- **INSTRUCTIONS FOR THE TASK**: Reading the listing that follows, count the lines where "side" appears, and answer with only that count.

- **STORED DATA**:
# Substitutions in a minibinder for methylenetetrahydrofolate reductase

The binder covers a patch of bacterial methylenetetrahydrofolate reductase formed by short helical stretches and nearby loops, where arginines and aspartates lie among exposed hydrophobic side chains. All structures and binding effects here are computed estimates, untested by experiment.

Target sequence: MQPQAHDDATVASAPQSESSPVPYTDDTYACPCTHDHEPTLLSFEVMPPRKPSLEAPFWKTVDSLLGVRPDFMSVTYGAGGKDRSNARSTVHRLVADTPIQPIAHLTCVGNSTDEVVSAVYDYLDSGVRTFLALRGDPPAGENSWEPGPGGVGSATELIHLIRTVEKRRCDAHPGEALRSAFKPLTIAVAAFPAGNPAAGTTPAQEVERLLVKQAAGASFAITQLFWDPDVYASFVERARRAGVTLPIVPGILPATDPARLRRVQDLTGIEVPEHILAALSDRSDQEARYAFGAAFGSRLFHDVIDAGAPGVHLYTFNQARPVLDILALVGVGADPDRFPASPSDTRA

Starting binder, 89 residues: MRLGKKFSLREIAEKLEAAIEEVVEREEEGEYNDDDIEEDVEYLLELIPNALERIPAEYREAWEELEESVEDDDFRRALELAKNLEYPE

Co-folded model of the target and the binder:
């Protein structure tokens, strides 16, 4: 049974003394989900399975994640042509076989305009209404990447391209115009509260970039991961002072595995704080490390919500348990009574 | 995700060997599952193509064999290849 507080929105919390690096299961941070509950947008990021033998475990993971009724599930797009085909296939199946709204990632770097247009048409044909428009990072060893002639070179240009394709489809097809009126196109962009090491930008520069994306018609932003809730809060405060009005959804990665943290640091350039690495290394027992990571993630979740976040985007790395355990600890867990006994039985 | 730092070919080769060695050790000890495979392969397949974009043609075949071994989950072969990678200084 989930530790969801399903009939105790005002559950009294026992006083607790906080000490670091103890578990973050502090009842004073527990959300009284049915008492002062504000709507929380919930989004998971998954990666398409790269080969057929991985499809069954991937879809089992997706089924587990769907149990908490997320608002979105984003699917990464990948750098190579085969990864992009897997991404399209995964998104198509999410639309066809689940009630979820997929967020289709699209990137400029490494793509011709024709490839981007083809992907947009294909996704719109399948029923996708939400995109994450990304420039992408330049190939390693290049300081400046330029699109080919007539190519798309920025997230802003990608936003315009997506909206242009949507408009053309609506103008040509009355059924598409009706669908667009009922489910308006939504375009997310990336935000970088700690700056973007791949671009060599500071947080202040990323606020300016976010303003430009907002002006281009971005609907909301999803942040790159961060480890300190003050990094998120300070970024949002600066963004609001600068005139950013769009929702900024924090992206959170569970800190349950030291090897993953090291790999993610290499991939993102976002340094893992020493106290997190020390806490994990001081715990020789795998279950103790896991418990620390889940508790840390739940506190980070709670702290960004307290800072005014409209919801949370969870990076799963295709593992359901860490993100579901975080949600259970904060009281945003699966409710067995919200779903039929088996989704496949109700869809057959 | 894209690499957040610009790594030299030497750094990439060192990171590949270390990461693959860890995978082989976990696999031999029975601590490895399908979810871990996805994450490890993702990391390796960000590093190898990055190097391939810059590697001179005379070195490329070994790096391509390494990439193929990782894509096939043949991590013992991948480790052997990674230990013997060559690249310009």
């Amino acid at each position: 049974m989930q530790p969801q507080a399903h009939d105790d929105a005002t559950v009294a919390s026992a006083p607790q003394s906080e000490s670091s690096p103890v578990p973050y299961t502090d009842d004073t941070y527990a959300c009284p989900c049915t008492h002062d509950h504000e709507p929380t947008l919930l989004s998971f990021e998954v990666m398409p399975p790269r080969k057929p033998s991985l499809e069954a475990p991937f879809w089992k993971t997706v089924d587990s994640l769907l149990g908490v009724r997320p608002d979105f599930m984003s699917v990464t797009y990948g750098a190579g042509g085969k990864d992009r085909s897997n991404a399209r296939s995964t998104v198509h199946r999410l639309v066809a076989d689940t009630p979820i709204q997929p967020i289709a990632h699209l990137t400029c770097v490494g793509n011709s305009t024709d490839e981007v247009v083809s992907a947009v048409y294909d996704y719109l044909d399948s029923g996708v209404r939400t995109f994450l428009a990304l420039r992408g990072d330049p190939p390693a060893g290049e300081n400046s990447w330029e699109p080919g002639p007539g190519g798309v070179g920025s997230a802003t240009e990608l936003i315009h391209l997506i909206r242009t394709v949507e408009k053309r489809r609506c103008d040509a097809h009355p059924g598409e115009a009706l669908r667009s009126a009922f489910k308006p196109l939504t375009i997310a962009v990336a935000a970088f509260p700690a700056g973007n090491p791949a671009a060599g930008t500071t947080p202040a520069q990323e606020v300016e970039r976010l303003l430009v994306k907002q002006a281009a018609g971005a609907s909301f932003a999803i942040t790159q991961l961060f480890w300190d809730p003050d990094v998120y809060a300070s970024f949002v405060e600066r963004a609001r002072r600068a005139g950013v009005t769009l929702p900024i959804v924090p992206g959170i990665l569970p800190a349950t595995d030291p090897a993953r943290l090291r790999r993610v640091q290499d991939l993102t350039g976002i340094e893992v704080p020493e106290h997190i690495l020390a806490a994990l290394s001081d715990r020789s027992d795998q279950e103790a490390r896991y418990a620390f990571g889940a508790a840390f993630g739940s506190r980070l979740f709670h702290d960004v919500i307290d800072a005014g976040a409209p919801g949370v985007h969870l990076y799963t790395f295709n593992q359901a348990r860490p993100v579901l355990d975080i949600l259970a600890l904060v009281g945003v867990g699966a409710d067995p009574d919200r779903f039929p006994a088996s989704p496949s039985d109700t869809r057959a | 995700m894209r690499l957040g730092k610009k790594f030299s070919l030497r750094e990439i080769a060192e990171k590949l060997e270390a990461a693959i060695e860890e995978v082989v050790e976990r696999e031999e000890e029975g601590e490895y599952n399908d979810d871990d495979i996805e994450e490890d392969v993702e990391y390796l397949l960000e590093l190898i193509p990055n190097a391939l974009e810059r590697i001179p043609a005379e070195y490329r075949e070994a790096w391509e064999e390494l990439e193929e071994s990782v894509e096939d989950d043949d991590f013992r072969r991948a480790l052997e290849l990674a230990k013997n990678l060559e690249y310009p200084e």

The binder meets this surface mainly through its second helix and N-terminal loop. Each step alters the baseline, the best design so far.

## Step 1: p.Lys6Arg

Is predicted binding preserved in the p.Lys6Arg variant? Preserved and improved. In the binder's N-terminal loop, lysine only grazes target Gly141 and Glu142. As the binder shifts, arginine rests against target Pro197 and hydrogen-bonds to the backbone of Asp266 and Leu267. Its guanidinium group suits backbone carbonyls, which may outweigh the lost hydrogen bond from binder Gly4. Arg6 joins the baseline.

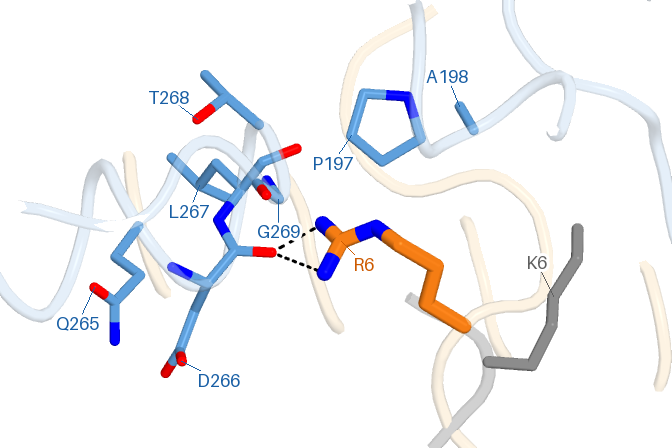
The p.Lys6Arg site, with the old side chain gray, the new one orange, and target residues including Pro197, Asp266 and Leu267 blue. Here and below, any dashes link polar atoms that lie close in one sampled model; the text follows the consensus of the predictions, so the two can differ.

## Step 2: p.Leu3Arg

- **SOLUTION FOR THIS PROBLEM**: 2